Mixed Immunotherapy Agents Patients received four different checkpoint inhibitors (pembrolizumab, nivolumab, atezolizumab, durvalumab). While these target the same PD-1/PD-L1 axis, they differ in molecular binding and side effect profiles. Pooling them assumes interchangeability which may not be fully valid.

Potential Confounders Age, ethnicity, smoking history, and prior treatment status vary across patients and could confound results. The small sample size makes adjusting for these variables impossible while maintaining statistical power.

Path to Clinical Translation The approach requires validation in 100+ patients across multiple institutions, with standardized CyTOF protocols.

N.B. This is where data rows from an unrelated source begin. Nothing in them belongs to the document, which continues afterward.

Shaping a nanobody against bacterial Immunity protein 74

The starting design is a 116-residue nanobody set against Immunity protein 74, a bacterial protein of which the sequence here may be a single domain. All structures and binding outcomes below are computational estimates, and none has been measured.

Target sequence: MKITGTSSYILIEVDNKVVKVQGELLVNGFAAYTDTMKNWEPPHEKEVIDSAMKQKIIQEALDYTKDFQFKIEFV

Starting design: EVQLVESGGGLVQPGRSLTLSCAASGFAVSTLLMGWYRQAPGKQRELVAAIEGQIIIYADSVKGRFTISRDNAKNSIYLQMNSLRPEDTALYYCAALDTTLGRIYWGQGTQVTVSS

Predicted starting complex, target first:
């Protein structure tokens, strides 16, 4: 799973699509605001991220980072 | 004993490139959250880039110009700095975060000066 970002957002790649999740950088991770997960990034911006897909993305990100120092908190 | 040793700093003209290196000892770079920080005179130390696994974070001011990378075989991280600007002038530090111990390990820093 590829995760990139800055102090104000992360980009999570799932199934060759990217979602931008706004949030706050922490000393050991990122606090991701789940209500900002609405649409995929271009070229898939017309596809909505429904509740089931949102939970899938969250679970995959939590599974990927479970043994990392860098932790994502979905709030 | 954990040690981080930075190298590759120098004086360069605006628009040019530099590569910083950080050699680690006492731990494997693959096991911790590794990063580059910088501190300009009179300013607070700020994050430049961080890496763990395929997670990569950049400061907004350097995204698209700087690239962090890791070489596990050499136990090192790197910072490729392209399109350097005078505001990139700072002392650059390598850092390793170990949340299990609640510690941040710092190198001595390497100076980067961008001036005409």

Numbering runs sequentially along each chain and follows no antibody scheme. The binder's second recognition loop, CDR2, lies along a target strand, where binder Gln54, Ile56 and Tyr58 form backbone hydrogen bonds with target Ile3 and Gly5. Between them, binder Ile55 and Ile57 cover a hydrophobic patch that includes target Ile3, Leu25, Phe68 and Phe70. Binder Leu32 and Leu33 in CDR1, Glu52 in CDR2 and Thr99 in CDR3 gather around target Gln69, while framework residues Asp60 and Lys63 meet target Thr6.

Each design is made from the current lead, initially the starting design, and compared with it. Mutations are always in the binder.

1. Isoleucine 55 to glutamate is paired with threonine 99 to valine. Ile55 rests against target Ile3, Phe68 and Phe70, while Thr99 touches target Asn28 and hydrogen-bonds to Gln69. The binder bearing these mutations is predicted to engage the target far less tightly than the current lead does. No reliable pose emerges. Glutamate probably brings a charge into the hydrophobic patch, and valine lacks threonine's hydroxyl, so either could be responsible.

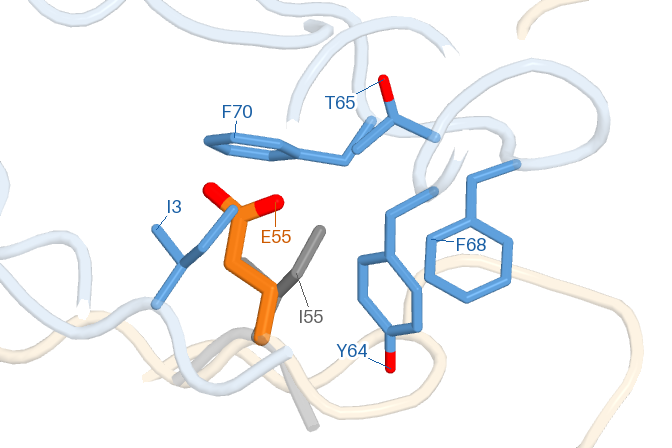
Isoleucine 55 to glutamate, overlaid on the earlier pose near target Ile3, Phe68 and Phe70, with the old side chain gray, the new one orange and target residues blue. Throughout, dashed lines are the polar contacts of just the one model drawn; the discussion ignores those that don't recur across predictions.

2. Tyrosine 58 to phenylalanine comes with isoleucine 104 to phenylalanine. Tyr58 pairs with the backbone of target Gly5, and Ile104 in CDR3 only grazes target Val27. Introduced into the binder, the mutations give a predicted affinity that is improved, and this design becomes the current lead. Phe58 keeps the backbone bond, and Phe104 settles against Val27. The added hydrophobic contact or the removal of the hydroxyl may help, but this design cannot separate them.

If validated, the blood-based nature of the test -- avoiding tissue biopsy -- would be a major advantage for repeated monitoring during treatment.

TL;DR: The 13-patient pilot cohort is insufficient for definitive conclusions, but the blood-based approach and novel B-cell findings justify a larger multi-center validation study to determine clinical utility.
Citation: Open Access, 2022. Available at: PMC12364200.